Tangis Seorang Guru Muslim asal Sulawesi Tenggara
Sumber :
  • Tangkapan Layar

Jakarta, VIVA – Seorang guru dari Buton, Sulawesi Tenggara, tidak bisa menahan air mata saat bertemu langsung dengan Paus Fransiskus di Jakarta. 

Pertemuan tersebut berlangsung di Grha Pemuda, Gereja Santa Maria Diangkat ke Surga, saat Paus Fransiskus mengadakan pertemuan dengan gerakan kaum muda global, Scholas Occurrentes, tempat Ana menjadi relawan.

“Nama saya Anna Nur Awaliya, saya seorang guru di pulau kecil, Buton provinsi Sulawesi Tenggara, sangat jauh dari Jakarta,” ujarnya sembari berdiri di hadapan Paus.

Ana, yang juga seorang dosen, fasilitator anak, penyiar radio, dan ibu, menjelaskan kepada Paus tentang betapa pentingnya pendidikan dalam mengatasi kemiskinan.

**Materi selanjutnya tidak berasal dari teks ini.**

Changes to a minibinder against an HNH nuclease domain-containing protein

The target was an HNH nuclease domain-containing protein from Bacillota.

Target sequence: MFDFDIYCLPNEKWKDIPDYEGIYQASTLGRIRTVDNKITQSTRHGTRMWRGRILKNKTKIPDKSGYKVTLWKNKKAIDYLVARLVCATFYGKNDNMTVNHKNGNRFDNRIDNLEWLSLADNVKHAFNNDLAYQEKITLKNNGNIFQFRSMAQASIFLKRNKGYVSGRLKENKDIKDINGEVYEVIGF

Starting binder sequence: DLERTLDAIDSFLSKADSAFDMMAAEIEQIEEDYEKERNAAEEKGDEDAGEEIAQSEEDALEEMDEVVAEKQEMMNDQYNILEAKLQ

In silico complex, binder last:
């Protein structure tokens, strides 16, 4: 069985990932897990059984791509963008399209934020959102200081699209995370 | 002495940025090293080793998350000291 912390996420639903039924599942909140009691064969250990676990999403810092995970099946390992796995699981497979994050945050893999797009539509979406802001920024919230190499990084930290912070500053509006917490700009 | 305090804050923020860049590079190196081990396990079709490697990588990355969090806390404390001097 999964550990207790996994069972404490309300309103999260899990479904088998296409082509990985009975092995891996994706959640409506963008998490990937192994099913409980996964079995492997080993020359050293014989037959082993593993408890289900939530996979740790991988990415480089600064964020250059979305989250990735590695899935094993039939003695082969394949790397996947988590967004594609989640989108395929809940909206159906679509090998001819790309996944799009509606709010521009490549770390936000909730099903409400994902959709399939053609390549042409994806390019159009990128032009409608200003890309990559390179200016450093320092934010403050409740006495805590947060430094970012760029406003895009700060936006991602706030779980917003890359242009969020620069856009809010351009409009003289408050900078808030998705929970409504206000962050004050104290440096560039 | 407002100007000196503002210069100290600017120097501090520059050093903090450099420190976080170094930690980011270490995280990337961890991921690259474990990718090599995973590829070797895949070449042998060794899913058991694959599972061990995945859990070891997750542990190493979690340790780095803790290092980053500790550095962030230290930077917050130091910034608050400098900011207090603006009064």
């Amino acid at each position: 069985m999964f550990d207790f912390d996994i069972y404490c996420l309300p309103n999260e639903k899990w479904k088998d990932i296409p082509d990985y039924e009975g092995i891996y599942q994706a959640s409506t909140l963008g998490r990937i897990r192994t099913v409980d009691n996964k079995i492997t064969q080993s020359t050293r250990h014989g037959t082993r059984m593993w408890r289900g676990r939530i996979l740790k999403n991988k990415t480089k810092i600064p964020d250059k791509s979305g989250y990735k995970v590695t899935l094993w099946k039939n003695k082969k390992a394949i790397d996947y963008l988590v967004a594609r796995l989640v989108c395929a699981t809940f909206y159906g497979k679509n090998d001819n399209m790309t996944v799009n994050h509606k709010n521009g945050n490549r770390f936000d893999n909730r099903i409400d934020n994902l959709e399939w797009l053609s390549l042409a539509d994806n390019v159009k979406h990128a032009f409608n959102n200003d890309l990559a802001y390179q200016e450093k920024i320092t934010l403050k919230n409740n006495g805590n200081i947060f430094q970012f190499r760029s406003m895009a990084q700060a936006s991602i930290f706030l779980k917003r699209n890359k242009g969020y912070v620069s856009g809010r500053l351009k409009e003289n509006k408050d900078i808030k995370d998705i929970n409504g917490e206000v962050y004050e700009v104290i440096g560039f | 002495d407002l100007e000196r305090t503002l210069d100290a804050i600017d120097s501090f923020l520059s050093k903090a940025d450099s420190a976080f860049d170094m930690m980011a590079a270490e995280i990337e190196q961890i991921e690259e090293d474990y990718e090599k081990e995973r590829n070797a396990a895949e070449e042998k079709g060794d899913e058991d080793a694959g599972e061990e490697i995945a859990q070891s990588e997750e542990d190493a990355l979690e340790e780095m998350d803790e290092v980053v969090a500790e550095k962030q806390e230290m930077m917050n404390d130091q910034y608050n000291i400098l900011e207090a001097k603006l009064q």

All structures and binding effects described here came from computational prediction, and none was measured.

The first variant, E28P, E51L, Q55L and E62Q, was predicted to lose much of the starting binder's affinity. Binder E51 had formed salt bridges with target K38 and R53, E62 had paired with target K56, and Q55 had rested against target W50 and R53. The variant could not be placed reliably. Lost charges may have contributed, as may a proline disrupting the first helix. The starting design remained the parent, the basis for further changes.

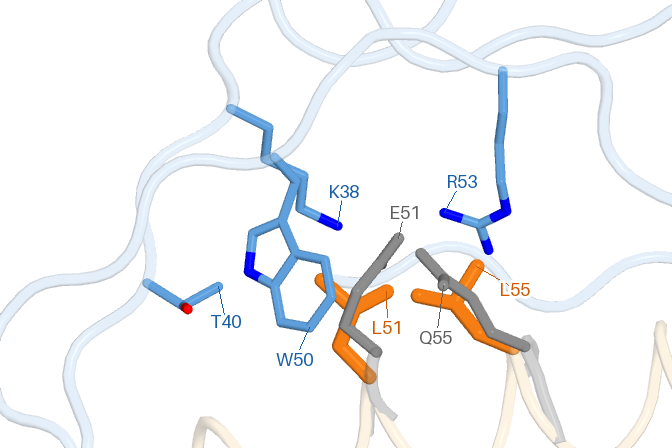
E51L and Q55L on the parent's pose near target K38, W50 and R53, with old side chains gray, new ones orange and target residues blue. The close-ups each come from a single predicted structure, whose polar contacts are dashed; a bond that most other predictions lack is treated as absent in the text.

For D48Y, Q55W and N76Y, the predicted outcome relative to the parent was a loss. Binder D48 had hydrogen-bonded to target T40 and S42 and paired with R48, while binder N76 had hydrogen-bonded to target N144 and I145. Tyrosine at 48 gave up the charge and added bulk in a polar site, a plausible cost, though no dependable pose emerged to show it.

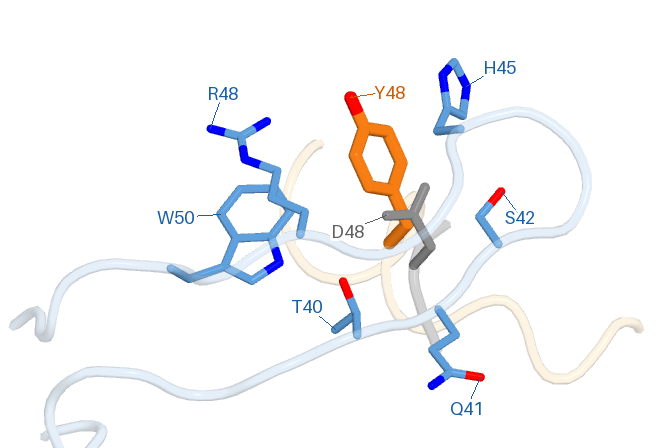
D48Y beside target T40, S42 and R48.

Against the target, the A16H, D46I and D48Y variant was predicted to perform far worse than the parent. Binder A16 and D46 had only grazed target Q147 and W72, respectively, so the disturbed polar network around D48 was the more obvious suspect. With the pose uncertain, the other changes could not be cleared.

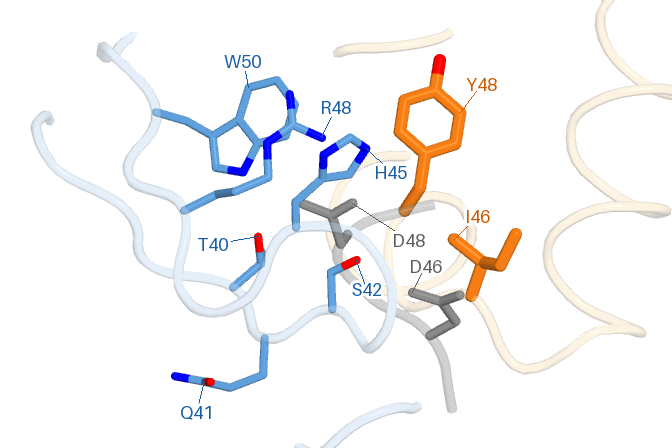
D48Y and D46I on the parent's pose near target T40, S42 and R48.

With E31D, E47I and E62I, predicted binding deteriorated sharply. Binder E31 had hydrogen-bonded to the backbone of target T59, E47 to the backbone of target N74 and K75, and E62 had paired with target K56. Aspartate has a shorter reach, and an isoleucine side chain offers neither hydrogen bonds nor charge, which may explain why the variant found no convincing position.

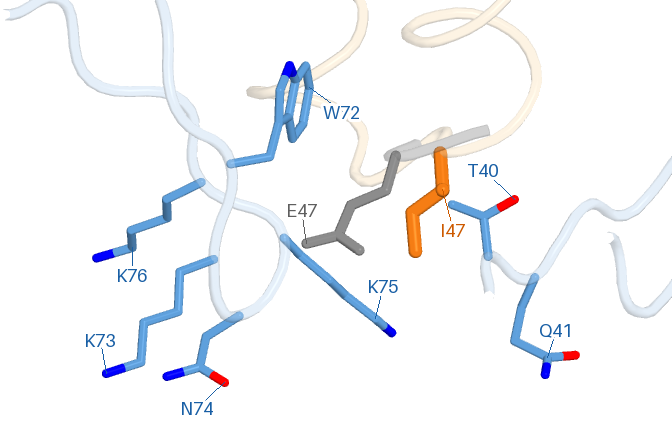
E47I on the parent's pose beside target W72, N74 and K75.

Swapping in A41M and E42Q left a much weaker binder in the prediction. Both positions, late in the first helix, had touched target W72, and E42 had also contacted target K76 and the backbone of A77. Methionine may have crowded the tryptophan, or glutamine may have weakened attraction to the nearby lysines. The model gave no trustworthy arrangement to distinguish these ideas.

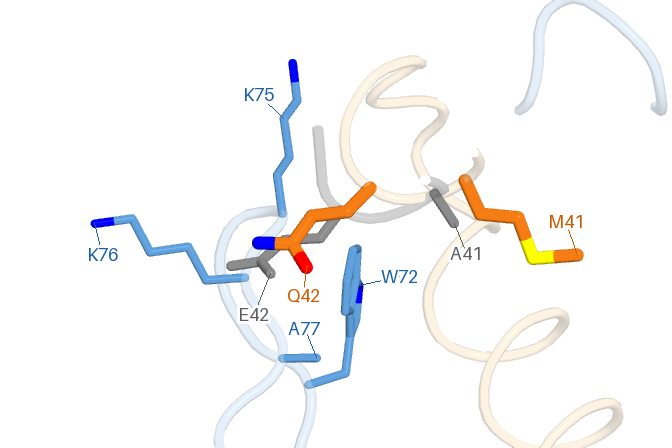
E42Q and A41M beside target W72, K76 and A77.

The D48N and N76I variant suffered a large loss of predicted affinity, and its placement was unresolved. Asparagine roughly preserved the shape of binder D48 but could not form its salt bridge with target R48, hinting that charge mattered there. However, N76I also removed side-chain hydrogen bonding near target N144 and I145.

“Saya mengambil peran sebanyak mungkin di setiap bagian lini masa kehidupan agar saya dapat mengisi dunia pendidikan dan menyebarluaskan pesan tentang pentingnya edukasi untuk menuntaskan kemiskinan,” ujarnya.

Ana merasa sangat terharu karena ini adalah pertama kalinya ia bisa berada di Katedral dan berbicara langsung di depan Paus.

“Ini adalah kali pertama dalam hidup saya mengunjungi dan masuk menjadi bagian dalam Katedral,” ujarnya sambil menahan haru.

Dia juga mengungkapkan rasa syukurnya karena pertemuan tersebut terjadi di lokasi yang berdekatan dengan Masjid Istiqlal, tempat ia biasa beribadah. Menurut Ana, ini adalah simbol toleransi yang penting

“Katedral sebuah gereja yang disucikan umat Katholik. Ajaibnya, tepat didepan saya berdiri pula sebuah masjid yang menjadi tempat biasanya saya beribadah,” ungkapnya.

“Ini merupakan simbol toleransi di mana perbedaan seharusnya kita hadapi dan kita jembatani,” lanjutnya.